Items listed in a dataset
^^^^^^^^^^^^^^^^

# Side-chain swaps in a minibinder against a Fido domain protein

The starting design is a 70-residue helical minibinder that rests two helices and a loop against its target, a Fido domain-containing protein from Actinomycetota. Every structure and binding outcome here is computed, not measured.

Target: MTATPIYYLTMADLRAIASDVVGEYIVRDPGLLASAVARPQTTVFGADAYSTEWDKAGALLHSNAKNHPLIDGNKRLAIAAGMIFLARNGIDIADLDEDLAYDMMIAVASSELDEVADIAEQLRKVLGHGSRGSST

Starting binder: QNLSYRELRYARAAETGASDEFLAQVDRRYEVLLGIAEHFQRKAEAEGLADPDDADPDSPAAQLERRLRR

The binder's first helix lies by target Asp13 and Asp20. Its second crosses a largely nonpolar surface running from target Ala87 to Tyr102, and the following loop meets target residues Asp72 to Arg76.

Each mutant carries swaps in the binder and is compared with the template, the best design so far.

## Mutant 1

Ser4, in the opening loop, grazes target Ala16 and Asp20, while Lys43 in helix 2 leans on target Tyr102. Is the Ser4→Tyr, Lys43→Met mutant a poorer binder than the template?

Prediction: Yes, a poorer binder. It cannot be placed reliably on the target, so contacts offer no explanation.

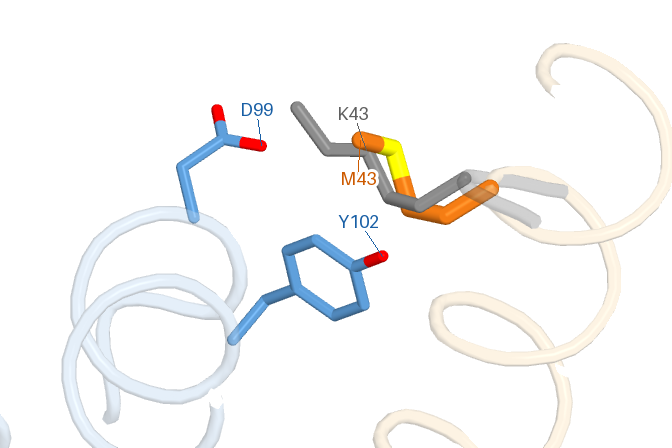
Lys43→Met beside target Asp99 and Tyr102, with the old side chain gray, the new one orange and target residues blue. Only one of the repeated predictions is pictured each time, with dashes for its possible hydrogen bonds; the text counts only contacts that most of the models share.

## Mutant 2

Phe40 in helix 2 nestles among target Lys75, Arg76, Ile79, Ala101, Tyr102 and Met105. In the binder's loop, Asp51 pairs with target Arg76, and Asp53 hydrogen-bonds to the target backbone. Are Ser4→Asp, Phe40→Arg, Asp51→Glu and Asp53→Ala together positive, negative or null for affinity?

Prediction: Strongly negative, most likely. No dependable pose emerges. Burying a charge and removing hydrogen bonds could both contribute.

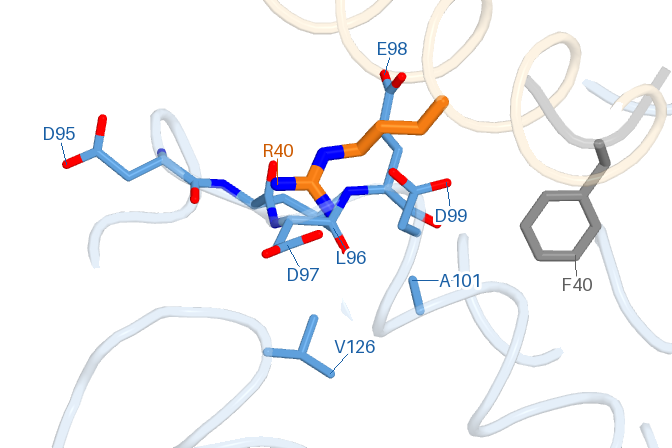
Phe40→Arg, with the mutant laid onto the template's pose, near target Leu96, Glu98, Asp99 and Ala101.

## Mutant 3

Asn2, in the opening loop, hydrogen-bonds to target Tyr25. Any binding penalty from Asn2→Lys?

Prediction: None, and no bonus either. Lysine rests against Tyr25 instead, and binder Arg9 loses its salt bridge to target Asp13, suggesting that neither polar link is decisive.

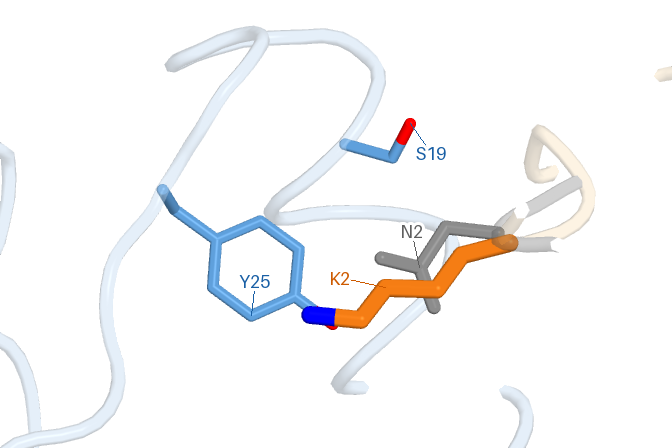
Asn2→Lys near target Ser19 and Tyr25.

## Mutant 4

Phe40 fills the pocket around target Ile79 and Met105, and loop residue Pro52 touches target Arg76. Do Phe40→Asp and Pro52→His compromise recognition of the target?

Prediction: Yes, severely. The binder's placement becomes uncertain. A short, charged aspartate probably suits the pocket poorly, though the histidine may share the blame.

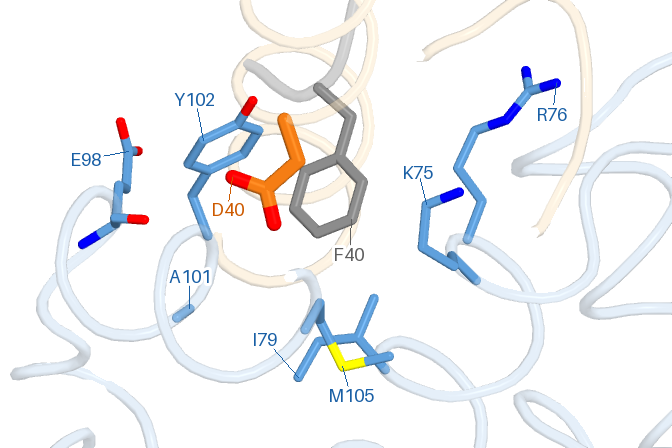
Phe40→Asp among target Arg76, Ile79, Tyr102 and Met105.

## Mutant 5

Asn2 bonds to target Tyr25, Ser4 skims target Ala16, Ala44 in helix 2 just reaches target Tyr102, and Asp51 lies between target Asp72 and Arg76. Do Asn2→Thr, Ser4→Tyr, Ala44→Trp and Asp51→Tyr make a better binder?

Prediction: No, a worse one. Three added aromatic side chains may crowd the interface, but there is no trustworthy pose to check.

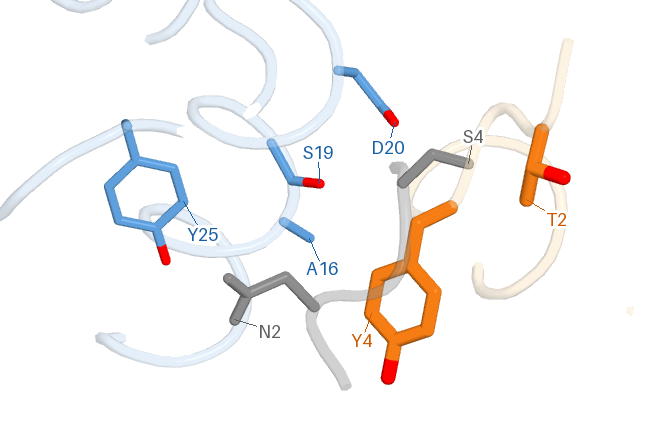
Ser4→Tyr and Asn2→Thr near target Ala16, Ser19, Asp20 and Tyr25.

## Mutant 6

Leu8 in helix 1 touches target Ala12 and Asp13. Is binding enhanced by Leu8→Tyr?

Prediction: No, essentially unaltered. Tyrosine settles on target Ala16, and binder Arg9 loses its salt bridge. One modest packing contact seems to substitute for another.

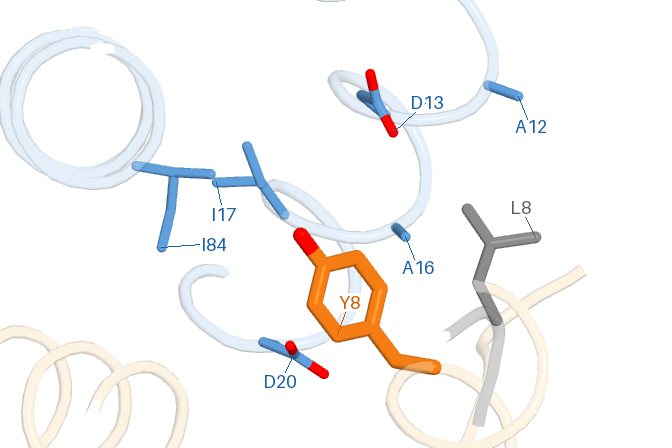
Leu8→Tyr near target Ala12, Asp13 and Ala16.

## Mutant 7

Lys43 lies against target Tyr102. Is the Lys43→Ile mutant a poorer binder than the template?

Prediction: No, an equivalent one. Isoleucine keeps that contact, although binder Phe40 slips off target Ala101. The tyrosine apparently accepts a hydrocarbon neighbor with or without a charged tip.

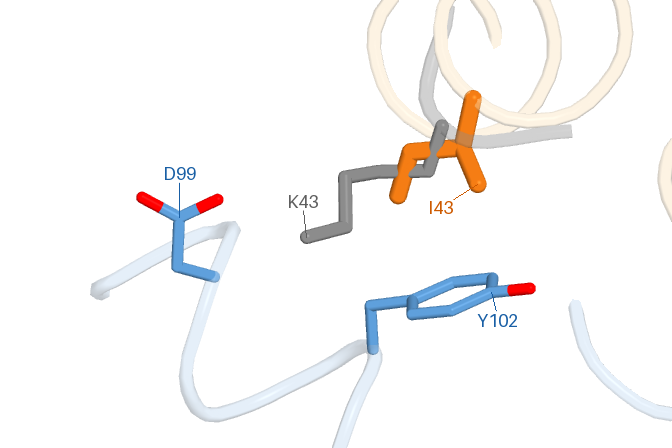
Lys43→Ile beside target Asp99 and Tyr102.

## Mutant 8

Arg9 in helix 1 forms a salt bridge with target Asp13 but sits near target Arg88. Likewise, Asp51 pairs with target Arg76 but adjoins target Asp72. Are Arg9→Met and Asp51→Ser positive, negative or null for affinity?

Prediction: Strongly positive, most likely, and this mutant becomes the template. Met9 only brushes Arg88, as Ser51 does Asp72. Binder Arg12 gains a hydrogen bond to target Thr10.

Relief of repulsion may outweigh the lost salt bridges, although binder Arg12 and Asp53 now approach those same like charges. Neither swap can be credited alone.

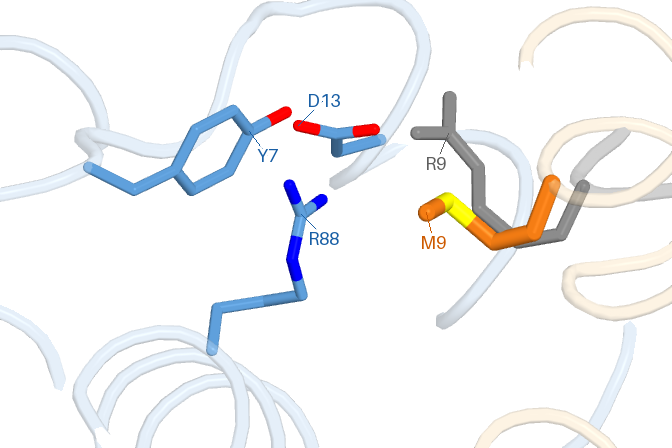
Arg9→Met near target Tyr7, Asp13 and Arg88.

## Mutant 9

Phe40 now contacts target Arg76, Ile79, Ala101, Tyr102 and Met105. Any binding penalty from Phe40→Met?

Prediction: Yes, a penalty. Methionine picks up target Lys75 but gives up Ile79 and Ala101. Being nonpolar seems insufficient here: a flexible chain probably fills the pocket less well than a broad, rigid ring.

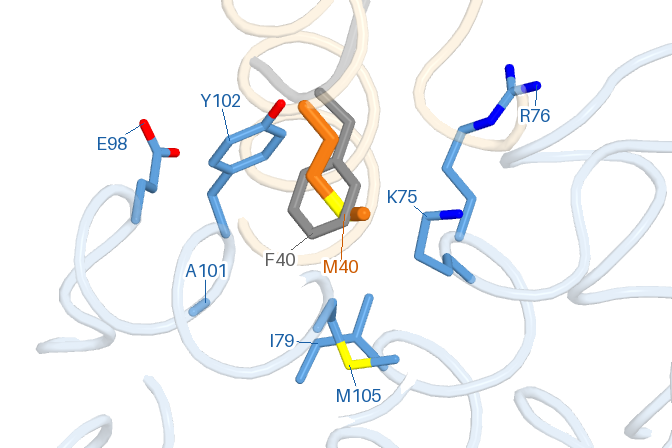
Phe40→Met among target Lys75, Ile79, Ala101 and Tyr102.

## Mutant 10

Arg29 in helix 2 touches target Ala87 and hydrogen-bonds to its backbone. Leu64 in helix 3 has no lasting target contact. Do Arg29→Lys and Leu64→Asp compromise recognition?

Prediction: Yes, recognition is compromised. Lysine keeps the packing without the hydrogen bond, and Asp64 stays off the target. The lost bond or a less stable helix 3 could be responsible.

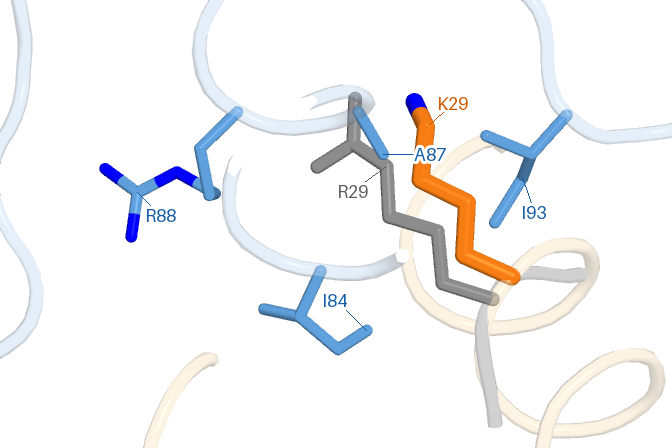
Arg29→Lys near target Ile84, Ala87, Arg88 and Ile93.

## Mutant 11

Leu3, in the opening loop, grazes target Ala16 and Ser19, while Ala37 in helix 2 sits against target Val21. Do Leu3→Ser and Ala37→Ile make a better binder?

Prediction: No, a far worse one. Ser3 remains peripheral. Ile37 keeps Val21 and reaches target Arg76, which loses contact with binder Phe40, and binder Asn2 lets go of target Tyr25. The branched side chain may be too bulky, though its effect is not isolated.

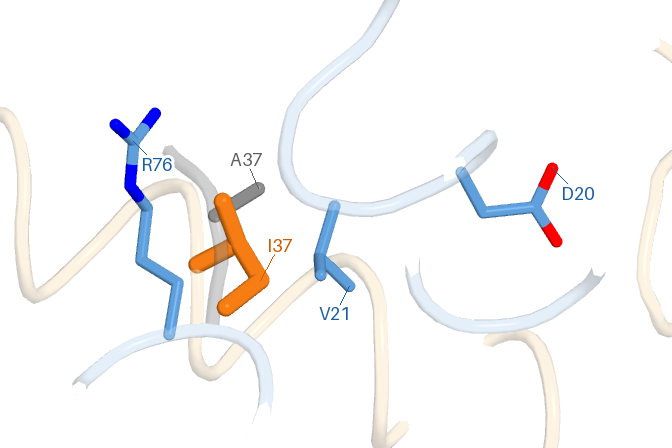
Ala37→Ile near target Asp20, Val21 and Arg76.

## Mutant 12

^^^^^^^^^^^^^^^^

TRY IT » Look above for the line containing "Ser4, in the" and the line containing "Prediction: Yes, a poorer". Transcribe both, with the lines between them, exactly.

TASK OUTPUT »
Ser4, in the opening loop, grazes target Ala16 and Asp20, while Lys43 in helix 2 leans on target Tyr102. Is the Ser4→Tyr, Lys43→Met mutant a poorer binder than the template?

Prediction: Yes, a poorer binder. It cannot be placed reliably on the target, so contacts offer no explanation.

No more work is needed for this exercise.